Extracted information:
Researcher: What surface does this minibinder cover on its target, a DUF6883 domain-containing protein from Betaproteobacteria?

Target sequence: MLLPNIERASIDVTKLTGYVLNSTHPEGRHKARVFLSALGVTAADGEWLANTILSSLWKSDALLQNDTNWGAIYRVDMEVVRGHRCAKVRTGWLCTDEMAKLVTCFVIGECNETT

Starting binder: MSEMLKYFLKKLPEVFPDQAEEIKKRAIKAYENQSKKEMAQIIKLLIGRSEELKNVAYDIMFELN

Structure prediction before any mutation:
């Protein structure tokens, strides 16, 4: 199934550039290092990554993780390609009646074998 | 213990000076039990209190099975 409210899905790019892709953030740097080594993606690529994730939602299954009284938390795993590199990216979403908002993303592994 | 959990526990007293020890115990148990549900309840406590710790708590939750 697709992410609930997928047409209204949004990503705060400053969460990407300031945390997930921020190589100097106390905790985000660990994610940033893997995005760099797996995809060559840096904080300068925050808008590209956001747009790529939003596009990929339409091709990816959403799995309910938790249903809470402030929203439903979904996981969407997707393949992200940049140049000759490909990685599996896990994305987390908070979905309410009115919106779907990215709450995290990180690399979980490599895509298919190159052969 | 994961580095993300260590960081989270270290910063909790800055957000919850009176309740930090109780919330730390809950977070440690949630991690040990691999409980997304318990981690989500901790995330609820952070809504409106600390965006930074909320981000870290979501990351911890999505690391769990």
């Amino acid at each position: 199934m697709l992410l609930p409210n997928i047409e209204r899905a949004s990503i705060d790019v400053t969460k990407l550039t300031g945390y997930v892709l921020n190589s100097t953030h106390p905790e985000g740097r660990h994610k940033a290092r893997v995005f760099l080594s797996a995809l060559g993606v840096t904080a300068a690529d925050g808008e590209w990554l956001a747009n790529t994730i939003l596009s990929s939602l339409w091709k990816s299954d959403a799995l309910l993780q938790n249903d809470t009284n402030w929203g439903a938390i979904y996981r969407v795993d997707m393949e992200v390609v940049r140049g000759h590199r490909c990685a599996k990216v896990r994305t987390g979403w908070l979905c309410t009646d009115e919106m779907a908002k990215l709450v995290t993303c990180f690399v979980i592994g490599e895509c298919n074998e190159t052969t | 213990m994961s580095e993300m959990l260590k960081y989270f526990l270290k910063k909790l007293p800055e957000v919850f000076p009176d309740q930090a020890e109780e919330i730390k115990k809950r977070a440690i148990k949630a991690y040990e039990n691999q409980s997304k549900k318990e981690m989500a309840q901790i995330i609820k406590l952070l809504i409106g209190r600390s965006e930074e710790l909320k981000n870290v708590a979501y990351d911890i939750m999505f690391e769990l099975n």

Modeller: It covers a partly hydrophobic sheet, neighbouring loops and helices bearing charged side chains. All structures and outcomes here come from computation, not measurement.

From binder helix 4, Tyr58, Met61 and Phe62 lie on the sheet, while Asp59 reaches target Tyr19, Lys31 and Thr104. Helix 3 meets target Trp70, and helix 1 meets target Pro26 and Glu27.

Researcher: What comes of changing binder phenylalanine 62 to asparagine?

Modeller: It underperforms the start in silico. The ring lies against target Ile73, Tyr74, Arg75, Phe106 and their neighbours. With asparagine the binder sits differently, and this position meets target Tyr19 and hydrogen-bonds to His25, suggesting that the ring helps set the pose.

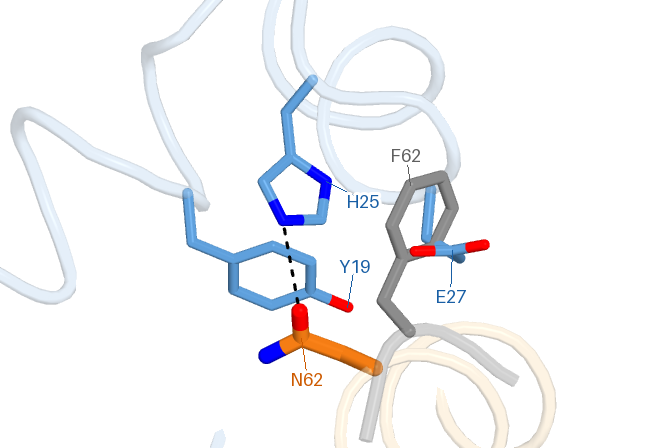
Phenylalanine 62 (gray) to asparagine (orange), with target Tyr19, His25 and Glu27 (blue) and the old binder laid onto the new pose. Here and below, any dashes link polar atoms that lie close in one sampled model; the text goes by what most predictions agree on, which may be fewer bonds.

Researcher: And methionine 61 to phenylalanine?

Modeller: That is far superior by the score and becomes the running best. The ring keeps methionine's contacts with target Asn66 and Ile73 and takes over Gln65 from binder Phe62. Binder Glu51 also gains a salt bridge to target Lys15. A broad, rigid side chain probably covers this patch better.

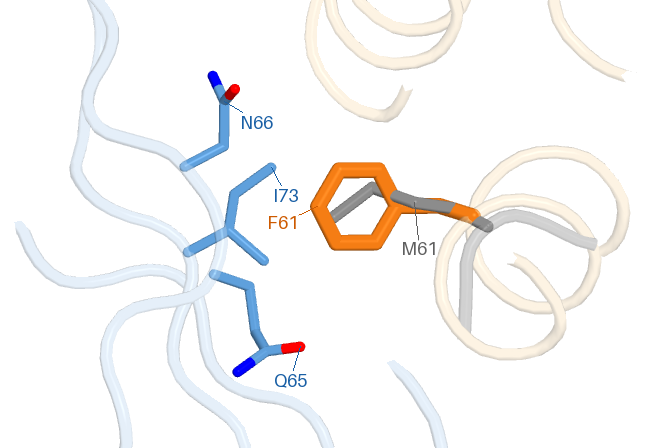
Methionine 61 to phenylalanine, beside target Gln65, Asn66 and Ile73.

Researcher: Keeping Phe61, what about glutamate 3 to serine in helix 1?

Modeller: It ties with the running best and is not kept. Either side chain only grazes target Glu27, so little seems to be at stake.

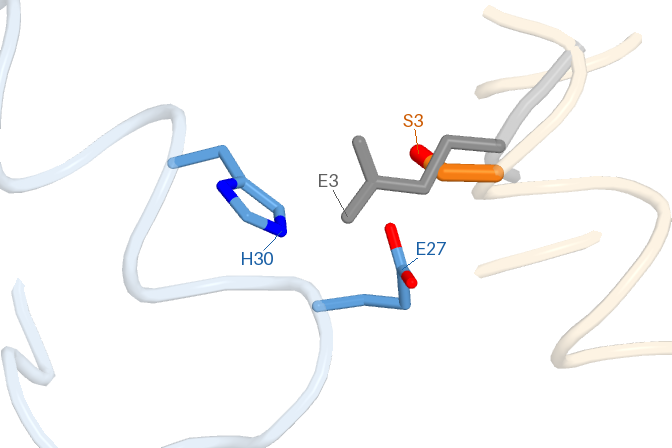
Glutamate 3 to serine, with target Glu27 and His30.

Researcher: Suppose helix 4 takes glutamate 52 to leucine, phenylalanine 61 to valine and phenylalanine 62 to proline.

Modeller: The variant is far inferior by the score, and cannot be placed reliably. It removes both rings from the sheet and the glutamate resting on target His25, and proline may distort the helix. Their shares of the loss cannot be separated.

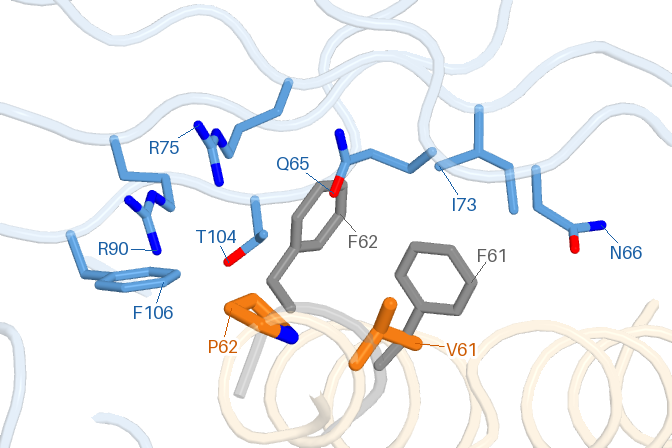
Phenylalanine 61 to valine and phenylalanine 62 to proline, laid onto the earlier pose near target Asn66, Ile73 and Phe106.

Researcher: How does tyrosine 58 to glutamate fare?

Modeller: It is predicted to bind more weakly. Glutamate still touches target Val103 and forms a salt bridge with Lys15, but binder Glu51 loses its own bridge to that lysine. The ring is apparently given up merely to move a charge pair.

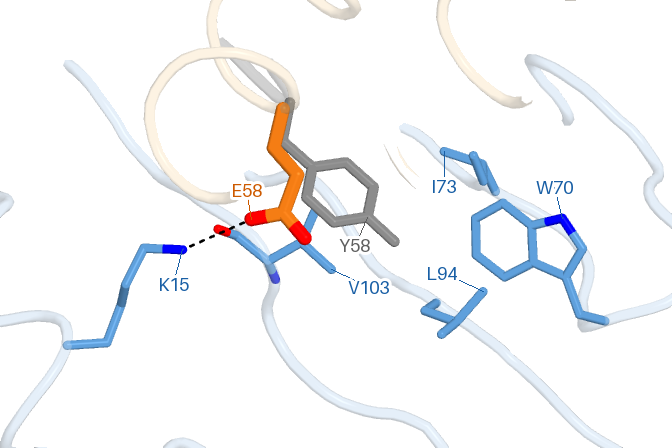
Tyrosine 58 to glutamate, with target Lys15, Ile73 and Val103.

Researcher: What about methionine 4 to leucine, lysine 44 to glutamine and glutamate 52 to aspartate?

About this exercise: Examine the listing and count its lines containing the word "takes". State the count alone.

Response to the exercise: 2